If the non-Trump candidates, specifically Florida's Marco Rubio and Ohio's John Kasich, were able to win their home states, they might amass enough delegates to keep Trump short of the 1,237 delegates required to clinch the nomination.

But what happens if neither, or even just one, can beat Trump? "Then, if you care deeply about where the party goes," Ginsberg said, "you get into the rules a little bit."

Ginsberg explained that 73 percent of the delegates at the GOP convention "are chosen at state conventions or by state party executive committees with little or no input from the candidate who wins that state." Those delegates are bound, on the convention's first ballot, to vote for the presidential candidate chosen by their state's voters. But they're not bound to do so on subsequent ballots. And even on the first ballot, they're not bound to vote in the candidate's interest on rules issues, credentials challenges, or other questions that can loom large in the arcane proceedings of the convention.

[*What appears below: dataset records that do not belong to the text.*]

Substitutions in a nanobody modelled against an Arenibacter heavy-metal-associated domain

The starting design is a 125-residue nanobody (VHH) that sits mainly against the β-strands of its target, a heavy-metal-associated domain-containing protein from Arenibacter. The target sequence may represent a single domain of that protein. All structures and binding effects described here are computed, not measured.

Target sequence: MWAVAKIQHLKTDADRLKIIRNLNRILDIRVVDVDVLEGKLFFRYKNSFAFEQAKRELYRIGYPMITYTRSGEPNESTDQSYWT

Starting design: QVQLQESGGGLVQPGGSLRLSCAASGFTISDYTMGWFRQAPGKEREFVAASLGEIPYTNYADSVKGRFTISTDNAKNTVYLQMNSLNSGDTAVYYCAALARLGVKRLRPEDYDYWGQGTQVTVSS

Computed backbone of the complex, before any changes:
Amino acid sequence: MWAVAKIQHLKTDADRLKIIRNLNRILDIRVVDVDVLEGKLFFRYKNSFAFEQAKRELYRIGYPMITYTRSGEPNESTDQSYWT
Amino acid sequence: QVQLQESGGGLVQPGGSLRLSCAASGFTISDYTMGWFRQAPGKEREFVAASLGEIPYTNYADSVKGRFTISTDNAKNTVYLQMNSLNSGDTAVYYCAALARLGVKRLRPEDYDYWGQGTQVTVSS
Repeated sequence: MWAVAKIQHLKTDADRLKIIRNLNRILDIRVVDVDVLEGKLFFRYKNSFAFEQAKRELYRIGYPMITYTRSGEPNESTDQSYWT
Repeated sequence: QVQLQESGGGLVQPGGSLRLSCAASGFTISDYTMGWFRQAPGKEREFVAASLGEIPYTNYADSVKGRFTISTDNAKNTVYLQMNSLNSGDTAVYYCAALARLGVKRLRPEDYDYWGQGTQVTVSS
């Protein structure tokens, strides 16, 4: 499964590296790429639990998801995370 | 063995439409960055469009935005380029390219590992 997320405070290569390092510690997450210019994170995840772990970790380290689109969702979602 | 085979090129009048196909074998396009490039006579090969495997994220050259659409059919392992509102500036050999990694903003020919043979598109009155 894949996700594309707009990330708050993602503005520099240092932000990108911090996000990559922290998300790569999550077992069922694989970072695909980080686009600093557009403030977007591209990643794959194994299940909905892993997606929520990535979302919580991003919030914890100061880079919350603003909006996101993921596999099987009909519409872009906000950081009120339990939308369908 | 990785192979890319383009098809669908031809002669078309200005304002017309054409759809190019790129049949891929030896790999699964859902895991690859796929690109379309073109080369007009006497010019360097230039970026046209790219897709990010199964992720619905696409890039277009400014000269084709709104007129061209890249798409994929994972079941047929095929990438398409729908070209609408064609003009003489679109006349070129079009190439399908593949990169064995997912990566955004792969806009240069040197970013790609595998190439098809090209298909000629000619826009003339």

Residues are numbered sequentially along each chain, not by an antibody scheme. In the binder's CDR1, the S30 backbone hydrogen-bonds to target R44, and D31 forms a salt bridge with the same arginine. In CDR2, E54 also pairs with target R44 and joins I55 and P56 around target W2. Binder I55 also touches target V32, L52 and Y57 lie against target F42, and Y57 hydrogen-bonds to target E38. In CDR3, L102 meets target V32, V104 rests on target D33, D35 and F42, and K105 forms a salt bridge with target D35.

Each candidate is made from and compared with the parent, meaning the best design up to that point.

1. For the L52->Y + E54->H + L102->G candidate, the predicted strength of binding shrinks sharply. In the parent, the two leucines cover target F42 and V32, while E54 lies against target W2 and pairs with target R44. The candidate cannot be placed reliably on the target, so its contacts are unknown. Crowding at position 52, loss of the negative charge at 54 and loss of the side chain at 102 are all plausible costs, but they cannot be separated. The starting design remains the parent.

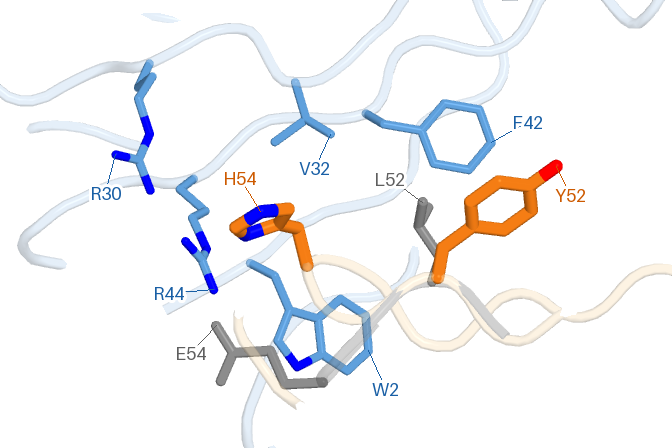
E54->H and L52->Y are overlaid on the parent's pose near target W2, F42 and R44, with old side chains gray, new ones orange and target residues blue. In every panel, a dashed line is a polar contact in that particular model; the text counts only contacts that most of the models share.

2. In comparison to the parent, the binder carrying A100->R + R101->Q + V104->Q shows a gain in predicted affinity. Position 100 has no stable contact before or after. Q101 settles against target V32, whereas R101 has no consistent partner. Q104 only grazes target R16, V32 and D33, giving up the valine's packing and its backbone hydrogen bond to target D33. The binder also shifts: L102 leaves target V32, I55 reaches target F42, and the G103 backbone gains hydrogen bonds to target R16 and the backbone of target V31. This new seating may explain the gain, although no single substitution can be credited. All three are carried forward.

"So if you were to devise a plan to stop a runaway nominee," Ginsberg said, "you would have to do a lot of state-by-state organizing, win the delegates at the convention."

COMMENT:  Read the whole thing.  It's a manual on how to shake up a convention, and the nominating process.  One group that's praying for this are the TV executives.  It's exciting television – intrigue, backstabbing, double dealing, smoke-filled hotel rooms – all the things you need for a sound foreign policy.